__TASK TO CARRY OUT__: Within the listing, how many lines include "from"? Please answer with a bare number.

_ _ _ _

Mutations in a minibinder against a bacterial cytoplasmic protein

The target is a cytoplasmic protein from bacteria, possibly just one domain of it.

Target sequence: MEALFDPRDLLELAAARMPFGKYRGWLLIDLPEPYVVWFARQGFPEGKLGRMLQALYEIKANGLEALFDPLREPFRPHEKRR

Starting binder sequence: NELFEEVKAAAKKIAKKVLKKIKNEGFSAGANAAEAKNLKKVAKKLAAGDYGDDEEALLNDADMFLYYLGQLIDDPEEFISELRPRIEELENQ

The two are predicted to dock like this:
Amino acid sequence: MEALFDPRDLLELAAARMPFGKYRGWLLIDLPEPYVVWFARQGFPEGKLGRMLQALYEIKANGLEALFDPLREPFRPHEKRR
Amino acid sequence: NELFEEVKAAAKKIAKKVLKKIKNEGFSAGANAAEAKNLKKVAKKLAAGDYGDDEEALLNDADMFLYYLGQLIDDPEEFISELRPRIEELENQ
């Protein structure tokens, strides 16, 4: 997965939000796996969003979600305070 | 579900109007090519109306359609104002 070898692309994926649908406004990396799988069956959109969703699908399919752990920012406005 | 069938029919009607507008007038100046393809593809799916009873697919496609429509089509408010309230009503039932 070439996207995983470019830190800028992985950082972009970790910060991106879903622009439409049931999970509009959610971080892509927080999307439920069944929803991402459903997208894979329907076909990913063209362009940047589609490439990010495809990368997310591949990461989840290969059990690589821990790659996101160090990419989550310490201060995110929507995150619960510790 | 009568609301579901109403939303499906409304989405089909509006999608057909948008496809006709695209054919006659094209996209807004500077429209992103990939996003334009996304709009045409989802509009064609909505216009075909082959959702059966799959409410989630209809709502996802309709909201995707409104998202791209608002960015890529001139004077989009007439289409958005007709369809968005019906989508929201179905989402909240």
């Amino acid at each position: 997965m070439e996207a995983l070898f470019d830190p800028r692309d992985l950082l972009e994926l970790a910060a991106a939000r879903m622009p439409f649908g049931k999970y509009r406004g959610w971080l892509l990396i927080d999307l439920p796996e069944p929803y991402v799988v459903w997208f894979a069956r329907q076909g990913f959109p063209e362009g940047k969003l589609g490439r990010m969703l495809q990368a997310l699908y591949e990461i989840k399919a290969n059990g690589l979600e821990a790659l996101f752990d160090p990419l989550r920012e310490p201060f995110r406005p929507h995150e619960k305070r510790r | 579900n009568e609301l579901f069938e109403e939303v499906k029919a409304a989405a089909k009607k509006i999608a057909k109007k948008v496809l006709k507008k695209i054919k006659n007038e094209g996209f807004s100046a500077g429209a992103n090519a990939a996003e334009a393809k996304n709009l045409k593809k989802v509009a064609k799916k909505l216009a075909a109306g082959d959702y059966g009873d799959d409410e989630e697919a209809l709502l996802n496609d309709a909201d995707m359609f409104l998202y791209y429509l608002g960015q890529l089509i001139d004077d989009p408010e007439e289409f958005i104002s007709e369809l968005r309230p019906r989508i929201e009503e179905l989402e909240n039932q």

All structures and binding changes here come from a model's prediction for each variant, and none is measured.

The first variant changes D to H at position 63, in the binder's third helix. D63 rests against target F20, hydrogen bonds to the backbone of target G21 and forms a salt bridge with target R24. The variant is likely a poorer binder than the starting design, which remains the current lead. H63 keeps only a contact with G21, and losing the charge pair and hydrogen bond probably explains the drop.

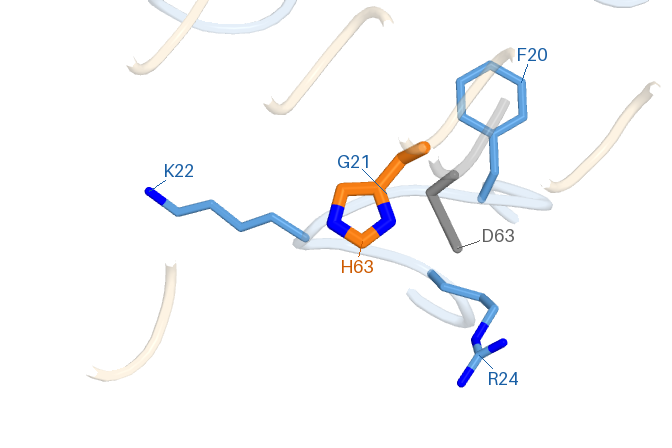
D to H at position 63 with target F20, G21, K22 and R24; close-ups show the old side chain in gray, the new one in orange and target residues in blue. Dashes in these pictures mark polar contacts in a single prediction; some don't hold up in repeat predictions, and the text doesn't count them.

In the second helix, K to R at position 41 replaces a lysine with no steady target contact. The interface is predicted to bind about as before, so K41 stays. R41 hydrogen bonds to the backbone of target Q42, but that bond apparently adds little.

_ _ _ _

__ANSWER FOR THE TASK__: 2